Sainey Nyassi

Personal information
- Full name: Sainey Nyassi
- Date of birth: 31 January 1989 (age 36)
- Place of birth: Bwiam, Gambia
- Height: 5 ft 9 in (1.75 m)
- Position: Midfielder

Youth career
- 2001–2004: Gambia Ports Authority

Senior career*
- Years: Team / Apps / (Gls)
- 2004–2007: Gambia Ports Authority / 82 / (18)
- 2007–2013: New England Revolution / 104 / (8)
- 2013: D.C. United / 14 / (0)
- 2014: RoPS / 19 / (4)
- 2015–2017: FC Edmonton / 72 / (5)

International career
- 2005: Gambia U17 / 3 / (0)
- 2007: Gambia U20 / 4 / (0)
- 2010–2015: Gambia / 6 / (2)

= Sainey Nyassi =

Gambian footballer

Sainey Nyassi (born 31 January 1989) is a Gambian professional footballer who plays as a midfielder.

==Club career==
Sainey Nyassi began his career in the Gambia, playing in the GFA League First Division for Gambia Ports Authority.

He was scouted by New England Revolution head coach Steve Nicol while playing in the 2007 FIFA U-20 World Cup, and signed with the Revolution shortly thereafter along with his Gambian teammate, Kenny Mansally.

Nyassi officially signed for the Revolution on August 31, 2007, as a "youth international." He made his MLS debut on 9 September 2007 against D.C. United as a substitute, playing the final eight minutes on the right wing. The appearance would be his only contribution to the 2007 season.

Nyassi made his first start, and scored his first MLS goal, on 29 March 2008 in the Revs' 3-0 2008 opening-day victory over Houston Dynamo. In doing so, he became the youngest Revolution player to ever start a season-opener. His goal won "Sierra Mist Goal of the Week" for week 1. During the 2009 season, he won MLS Goal of the Week in week 3 for his strike against FC Dallas.

As an understudy of Steve Ralston, Nyassi became a core piece of the Revolution for the next four seasons, never playing in fewer than 20 matches for the club until 2012, when he was sidelined with a hamstring injury in early March, returning on June 27. He was released by New England on 16 May 2013.

On 27 May 2013, Nyassi signed with D.C. United.

On 9 June 2014, Nyassi signed for Finnish Club RoPS.

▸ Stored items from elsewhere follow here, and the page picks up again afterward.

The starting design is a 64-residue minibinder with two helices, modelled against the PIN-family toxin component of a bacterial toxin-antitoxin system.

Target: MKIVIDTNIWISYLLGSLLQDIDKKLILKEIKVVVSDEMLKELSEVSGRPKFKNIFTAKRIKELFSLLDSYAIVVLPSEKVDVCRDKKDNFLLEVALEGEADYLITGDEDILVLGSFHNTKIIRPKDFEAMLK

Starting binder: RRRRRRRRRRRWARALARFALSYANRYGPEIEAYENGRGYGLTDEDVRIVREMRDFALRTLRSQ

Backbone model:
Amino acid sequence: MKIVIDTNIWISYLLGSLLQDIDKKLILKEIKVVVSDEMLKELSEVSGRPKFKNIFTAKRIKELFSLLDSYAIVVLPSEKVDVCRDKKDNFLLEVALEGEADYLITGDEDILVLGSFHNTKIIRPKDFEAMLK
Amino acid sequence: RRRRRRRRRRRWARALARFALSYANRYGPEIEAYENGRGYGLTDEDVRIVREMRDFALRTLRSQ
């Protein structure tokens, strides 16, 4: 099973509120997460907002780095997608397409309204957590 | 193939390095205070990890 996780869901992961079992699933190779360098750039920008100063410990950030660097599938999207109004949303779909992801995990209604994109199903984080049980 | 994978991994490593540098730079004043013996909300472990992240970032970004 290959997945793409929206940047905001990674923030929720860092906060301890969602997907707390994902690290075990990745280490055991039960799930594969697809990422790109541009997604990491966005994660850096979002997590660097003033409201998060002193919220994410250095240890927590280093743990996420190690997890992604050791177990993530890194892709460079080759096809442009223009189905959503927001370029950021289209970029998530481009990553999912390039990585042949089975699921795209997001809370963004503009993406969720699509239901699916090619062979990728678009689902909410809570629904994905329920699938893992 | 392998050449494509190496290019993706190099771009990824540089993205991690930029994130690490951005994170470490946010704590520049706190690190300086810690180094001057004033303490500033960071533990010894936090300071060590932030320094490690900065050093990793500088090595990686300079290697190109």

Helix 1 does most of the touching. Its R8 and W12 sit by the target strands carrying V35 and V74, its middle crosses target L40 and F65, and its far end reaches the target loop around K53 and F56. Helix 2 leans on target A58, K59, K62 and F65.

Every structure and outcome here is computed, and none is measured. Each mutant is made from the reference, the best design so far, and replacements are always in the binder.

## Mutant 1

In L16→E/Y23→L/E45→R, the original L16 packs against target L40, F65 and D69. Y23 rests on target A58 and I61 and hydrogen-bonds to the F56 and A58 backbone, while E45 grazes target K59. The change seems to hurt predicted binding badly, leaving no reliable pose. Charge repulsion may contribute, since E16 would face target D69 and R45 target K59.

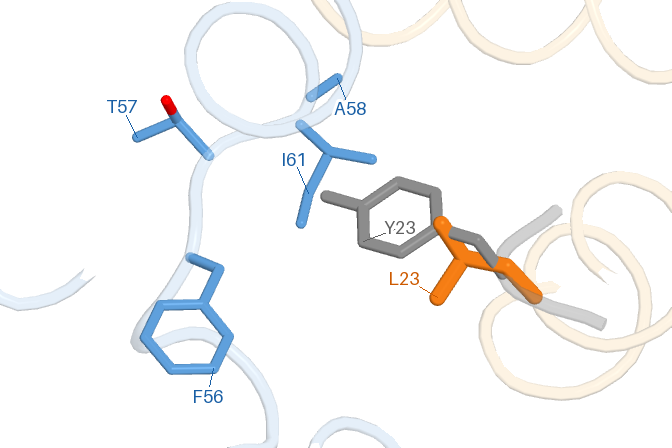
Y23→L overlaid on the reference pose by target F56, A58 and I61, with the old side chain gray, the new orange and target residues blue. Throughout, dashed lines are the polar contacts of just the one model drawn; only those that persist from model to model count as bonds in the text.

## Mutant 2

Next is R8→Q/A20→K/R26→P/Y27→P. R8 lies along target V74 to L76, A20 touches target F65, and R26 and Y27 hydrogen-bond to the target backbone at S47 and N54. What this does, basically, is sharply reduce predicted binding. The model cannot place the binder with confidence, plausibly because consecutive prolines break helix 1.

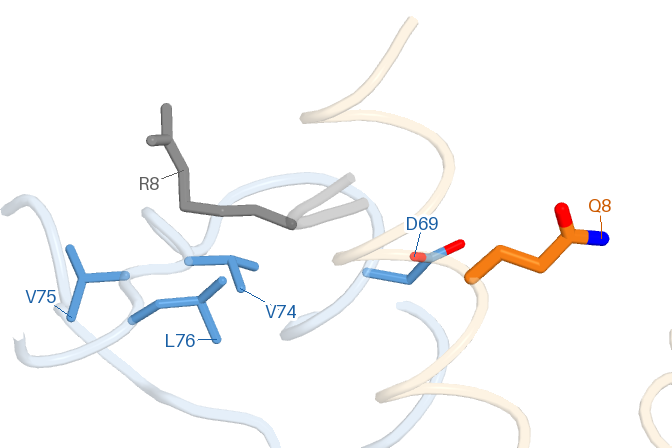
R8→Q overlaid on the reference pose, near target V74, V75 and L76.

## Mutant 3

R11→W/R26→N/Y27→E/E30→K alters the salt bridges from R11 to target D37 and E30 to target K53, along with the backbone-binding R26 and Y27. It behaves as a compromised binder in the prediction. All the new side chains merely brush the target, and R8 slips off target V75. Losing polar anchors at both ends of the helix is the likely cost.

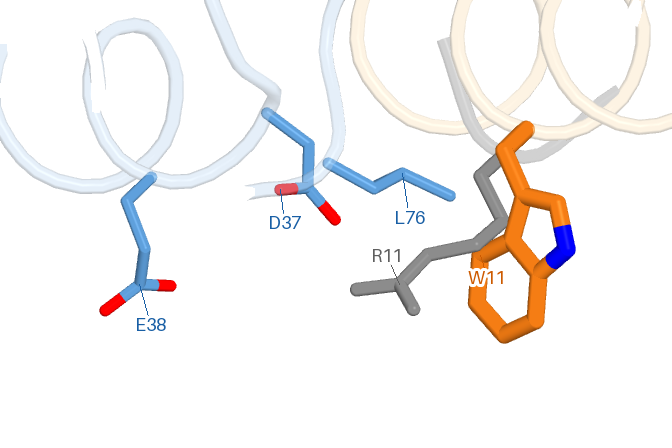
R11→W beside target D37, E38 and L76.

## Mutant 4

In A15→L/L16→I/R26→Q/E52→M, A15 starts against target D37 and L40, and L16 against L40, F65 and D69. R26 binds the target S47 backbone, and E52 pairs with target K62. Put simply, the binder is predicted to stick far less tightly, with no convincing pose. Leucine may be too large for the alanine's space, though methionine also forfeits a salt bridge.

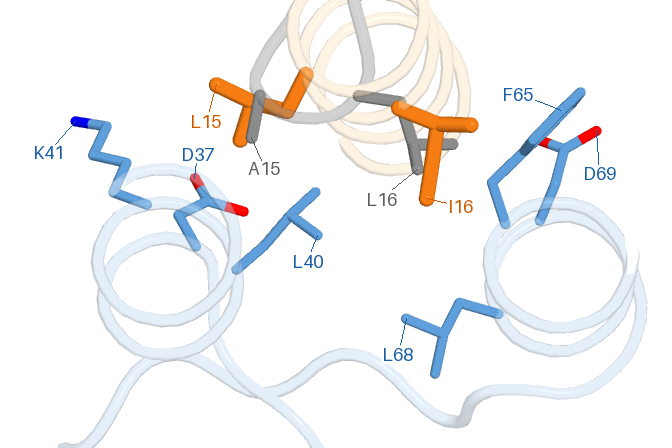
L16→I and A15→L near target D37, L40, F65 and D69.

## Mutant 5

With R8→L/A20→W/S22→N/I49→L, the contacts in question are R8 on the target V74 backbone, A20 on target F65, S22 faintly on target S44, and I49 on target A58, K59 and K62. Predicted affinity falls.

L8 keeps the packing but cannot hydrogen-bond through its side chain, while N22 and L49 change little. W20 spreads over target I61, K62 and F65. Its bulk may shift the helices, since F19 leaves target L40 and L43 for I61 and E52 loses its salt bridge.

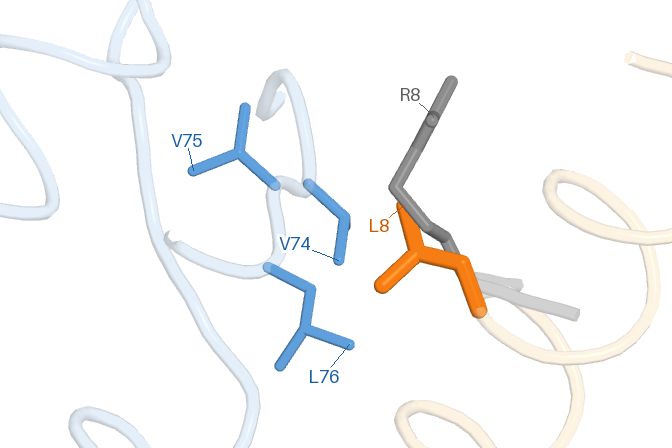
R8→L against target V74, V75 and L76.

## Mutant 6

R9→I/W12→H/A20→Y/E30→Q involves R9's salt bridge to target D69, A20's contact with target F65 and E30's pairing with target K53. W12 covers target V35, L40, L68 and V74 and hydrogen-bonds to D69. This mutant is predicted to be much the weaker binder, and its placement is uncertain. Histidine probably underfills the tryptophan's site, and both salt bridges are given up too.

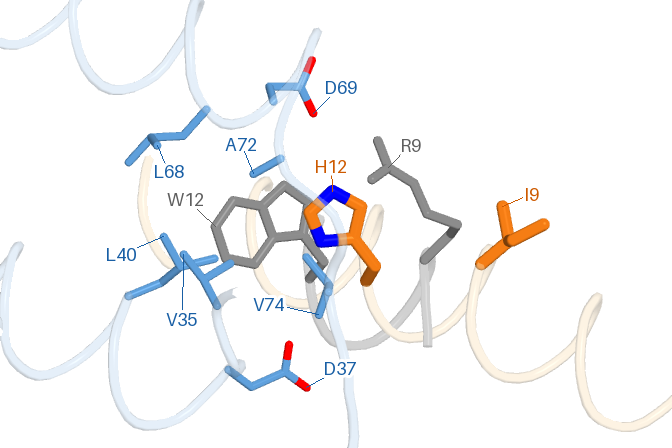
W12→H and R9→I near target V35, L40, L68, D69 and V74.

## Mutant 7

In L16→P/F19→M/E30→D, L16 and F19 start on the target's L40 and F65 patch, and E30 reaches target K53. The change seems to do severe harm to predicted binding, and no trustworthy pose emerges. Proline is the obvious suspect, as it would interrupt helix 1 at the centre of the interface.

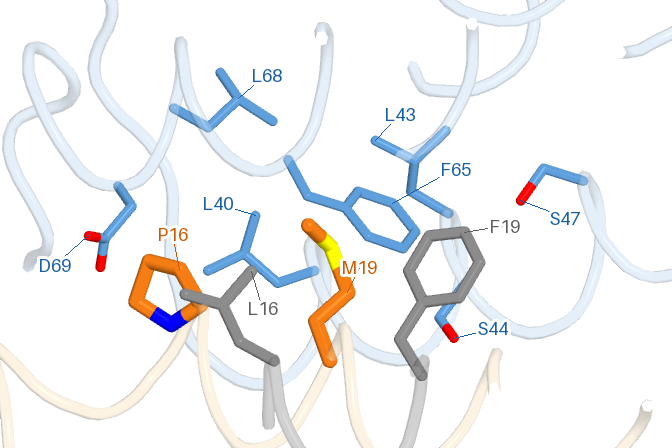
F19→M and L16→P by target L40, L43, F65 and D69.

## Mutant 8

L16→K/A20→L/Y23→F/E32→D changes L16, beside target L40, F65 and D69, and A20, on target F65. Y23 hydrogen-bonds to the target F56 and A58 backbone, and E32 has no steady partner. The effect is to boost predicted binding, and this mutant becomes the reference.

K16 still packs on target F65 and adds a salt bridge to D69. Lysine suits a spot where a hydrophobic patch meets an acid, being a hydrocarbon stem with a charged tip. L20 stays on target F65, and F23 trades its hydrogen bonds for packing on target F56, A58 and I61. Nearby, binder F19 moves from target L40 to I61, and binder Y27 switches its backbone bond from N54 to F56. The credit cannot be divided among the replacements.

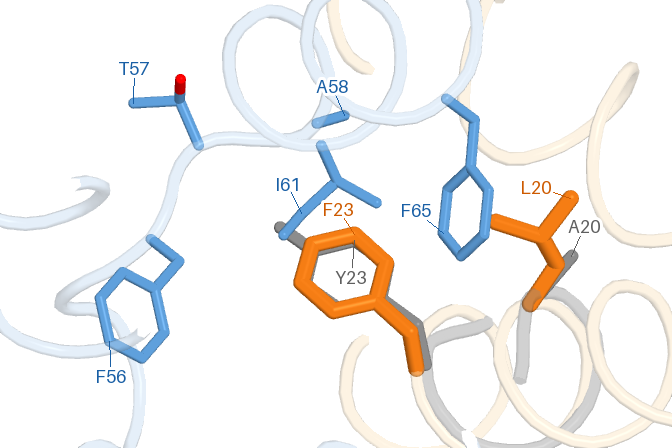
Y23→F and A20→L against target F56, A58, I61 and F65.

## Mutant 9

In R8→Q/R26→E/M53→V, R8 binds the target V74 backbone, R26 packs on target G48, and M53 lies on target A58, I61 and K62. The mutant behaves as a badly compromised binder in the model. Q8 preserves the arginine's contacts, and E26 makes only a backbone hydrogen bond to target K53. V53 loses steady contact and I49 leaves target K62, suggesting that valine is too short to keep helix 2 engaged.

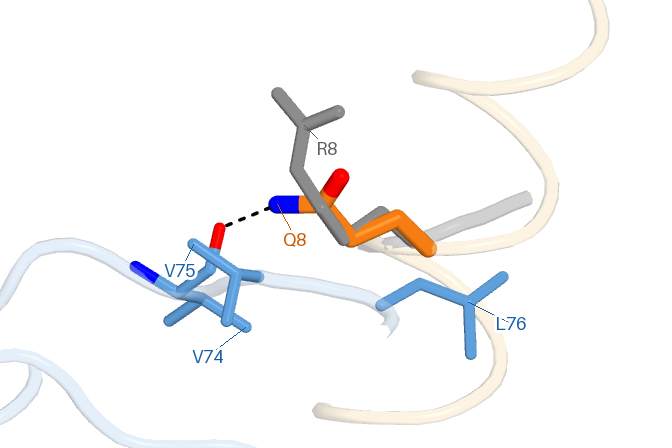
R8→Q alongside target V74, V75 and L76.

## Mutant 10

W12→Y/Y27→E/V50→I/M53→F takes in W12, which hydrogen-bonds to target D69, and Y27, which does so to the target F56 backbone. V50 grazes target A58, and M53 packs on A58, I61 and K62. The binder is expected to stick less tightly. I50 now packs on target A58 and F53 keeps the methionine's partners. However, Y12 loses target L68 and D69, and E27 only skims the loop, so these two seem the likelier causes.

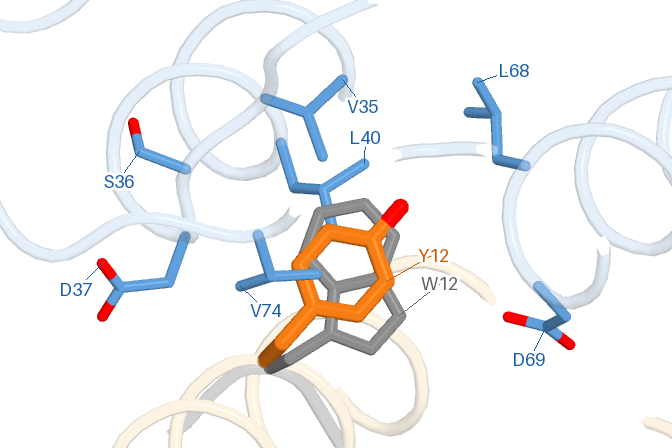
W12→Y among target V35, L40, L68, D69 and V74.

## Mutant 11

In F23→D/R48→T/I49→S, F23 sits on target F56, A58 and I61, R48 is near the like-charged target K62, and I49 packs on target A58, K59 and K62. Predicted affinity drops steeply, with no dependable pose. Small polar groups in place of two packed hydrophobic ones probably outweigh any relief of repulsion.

Nyassi signed with FC Edmonton in February 2015. He spent three seasons in Edmonton. After the 2017 season, with the future of FC Edmonton and the NASL in doubt, Nyassi was released by the club.

==International career==
Nyassi has represented his nation at various youth levels. He played for the Gambian U-17 national team in the 2005 U-17 world championships, and for the U-20 national team in the 2007 U-20 FIFA Championships. He scored his first goal for the Senior national team on 4 September 2010 in the 2012 Africa Cup of Nations qualification match against Namibia.

===International goals===
Scores and results list Gambia's goal tally first.

| # | Date | Venue | Opponent | Score | Result | Competition |
|---|---|---|---|---|---|---|
| 1 | 9 January 2010 | Stade El Menzah, Tunis | Tunisia | 2–0 | 2–1 | Friendly |
| 2 | 4 September 2010 | Independence Stadium, Bakau | Namibia | 1–0 | 3–1 | 2012 Africa Cup of Nations qualification |

==Personal life==
Sainey is the twin brother of fellow professional footballer Sanna Nyassi.

Nyassi received his U.S green card on 31 January 2012, which qualified him as a domestic player for MLS roster purposes.